There was no prompt response. “Are you listening?” Villiers said with a rush of anger.
“Yes,” the ship acknowledged. A man would have said, “Of course.”
“Well, you’re supposed to have creativity. Find us an explanation before I tear you apart!”
“I must gather all possible data before attempting to frame a hypothesis,” Job said.
“But those new proteins—they had to come from somewhere,” Villiers choked. “Isn’t that a clue? What makes them?”
Eide stopped in his tracks.
He stood there, unmoving, for so long that the others got alarmed and scrambled erect. “Are you all right?” Urban said. “D’you want to lie down a while?”
Eide didn’t answer. Urban came over and shook his arm.
Slowly, Eide turned to face them both. His features had changed from gnome to troll.
“I…believe…I…see.” The words creaked out of him.
“What? What?”
“I think I have your explanation.” Eide stumbled to his chair, sat down and buried his face in his hands.
“You mean—” Villiers began.
“Hold mund!” Eide yelled.
They lowered themselves, cautiously, back into their own seats, and watched him tremble.
When at length he looked up again, his eyes seemed blind. “The genetic code,” he said, machine fashion.
“Eh?” Urban said. “You mean there’s a mutation in the DNA? I just told you that can’t be.”
“No. In its function.”
Eide reached for his pipe with unsteady hands, took out his tobacco pouch and began to fill the bowl.

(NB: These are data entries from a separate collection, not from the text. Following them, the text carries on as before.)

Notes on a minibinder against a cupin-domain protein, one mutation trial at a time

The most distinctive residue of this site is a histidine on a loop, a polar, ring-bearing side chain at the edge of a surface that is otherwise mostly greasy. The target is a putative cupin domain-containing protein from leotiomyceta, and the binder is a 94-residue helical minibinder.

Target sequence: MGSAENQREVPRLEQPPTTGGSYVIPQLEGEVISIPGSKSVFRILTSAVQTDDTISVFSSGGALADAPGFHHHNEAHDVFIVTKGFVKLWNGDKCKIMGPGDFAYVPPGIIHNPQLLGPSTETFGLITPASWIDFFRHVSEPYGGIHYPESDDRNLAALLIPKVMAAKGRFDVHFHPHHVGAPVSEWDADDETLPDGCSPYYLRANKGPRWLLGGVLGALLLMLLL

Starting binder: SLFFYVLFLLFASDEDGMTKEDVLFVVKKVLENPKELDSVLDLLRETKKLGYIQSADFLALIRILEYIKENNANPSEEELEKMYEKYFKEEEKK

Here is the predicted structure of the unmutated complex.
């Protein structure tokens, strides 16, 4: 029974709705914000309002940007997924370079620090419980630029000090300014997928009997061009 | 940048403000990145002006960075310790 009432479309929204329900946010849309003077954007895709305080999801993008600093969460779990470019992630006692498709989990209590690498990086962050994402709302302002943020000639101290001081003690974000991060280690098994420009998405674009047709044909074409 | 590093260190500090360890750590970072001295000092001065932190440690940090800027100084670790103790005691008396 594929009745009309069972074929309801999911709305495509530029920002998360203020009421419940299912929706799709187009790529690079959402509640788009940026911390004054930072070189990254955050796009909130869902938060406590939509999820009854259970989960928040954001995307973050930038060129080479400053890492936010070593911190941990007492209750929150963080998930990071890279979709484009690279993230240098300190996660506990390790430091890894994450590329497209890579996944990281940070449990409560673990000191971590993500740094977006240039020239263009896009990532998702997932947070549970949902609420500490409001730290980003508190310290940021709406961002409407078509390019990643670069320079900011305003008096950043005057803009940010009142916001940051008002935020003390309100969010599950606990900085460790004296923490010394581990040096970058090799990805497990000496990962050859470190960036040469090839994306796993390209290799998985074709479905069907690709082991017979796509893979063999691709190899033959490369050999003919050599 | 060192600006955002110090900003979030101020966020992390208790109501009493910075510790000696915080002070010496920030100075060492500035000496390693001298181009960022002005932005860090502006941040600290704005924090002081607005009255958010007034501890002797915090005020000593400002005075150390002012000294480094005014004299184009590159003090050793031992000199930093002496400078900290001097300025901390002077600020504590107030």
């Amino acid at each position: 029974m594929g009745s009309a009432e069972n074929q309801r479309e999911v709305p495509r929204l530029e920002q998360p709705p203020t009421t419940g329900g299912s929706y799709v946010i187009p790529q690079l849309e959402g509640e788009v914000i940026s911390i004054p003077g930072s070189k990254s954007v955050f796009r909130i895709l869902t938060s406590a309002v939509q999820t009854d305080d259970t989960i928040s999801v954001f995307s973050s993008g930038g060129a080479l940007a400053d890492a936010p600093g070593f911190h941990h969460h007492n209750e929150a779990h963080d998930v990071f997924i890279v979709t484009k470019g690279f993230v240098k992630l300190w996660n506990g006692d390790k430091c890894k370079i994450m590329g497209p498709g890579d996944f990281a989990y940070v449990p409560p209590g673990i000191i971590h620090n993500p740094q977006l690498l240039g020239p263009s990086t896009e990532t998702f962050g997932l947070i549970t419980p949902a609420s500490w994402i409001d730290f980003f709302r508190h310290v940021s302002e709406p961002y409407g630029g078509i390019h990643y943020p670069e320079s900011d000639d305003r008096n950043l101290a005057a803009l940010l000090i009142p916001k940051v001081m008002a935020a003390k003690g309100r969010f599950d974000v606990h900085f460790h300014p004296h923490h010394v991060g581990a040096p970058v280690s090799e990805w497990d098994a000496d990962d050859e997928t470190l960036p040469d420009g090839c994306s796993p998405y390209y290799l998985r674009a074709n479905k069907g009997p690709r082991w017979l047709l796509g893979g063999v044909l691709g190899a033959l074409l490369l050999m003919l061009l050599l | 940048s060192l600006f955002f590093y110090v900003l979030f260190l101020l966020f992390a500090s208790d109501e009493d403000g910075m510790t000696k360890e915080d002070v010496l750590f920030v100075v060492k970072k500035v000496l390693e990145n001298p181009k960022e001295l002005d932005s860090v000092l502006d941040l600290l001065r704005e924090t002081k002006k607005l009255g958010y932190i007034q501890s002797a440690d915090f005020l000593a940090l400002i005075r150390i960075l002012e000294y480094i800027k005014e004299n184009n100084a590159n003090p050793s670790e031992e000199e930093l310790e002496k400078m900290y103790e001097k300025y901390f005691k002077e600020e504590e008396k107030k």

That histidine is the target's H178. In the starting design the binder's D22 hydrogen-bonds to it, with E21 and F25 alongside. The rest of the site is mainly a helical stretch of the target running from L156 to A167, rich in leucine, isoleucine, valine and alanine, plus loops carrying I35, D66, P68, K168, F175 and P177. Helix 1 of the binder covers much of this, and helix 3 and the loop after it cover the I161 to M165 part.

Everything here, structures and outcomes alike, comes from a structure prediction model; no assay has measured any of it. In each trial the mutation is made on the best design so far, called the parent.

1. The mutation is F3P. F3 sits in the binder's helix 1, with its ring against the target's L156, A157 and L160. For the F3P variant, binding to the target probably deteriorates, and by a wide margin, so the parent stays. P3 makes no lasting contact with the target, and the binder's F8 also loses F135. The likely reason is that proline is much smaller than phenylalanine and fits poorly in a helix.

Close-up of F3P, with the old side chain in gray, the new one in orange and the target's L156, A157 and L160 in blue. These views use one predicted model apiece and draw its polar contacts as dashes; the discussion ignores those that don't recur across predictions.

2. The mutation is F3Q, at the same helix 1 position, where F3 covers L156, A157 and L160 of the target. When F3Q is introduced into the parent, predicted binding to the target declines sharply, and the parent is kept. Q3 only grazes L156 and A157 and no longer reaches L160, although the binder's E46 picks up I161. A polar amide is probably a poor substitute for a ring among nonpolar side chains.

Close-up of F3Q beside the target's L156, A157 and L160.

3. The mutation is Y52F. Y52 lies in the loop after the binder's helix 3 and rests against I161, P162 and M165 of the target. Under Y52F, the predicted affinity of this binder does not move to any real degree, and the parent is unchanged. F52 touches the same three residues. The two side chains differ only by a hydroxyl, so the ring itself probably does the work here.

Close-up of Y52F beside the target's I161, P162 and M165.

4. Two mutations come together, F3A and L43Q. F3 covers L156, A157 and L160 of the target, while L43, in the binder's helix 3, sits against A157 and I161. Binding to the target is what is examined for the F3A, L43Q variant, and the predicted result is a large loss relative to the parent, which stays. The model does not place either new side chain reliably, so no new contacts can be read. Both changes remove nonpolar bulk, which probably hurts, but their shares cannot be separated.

All the while he was staring past them, out at the stars.
“Consider,” he said, in the same dead voice. “The DNA molecule of the chromosome has four bases, adenine, guanine, cytosine, and thymine. They make up a four-letter alphabet, whose different combinations each specify an amino acid. The code is transcribed onto a molecule of ‘messenger’ RNA and carried to the site of protein synthesis, each kind of amino acid being delivered by a particular form of ‘transfer’ RNA. There, then, proteins are synthesized: enzymes, which go on to control the entire chemistry of the organism. It is usually described as an information transfer mechanism.”
Villiers and Urban exchanged a glance. Has the old man gone dotty? We learned this in the second form.
Eide ignored them, plowed on, talking to the sky: “But there are certain constraints on the code. You can write the same message in Latin or Greek or runic characters; or you can go over to Chinese and use an altogether different system which cannot ever carry quite the same messages. That’s arbitrary. But the genetic code is not. Everywhere, in every life form we know, the same codon, the same sequence of bases, means the same amino acid. Why should this be? It isn’t needed by information theory.
“I found out some time ago that it is required by the laws of nature. Given protoplasmic life, at least, no other system will work.”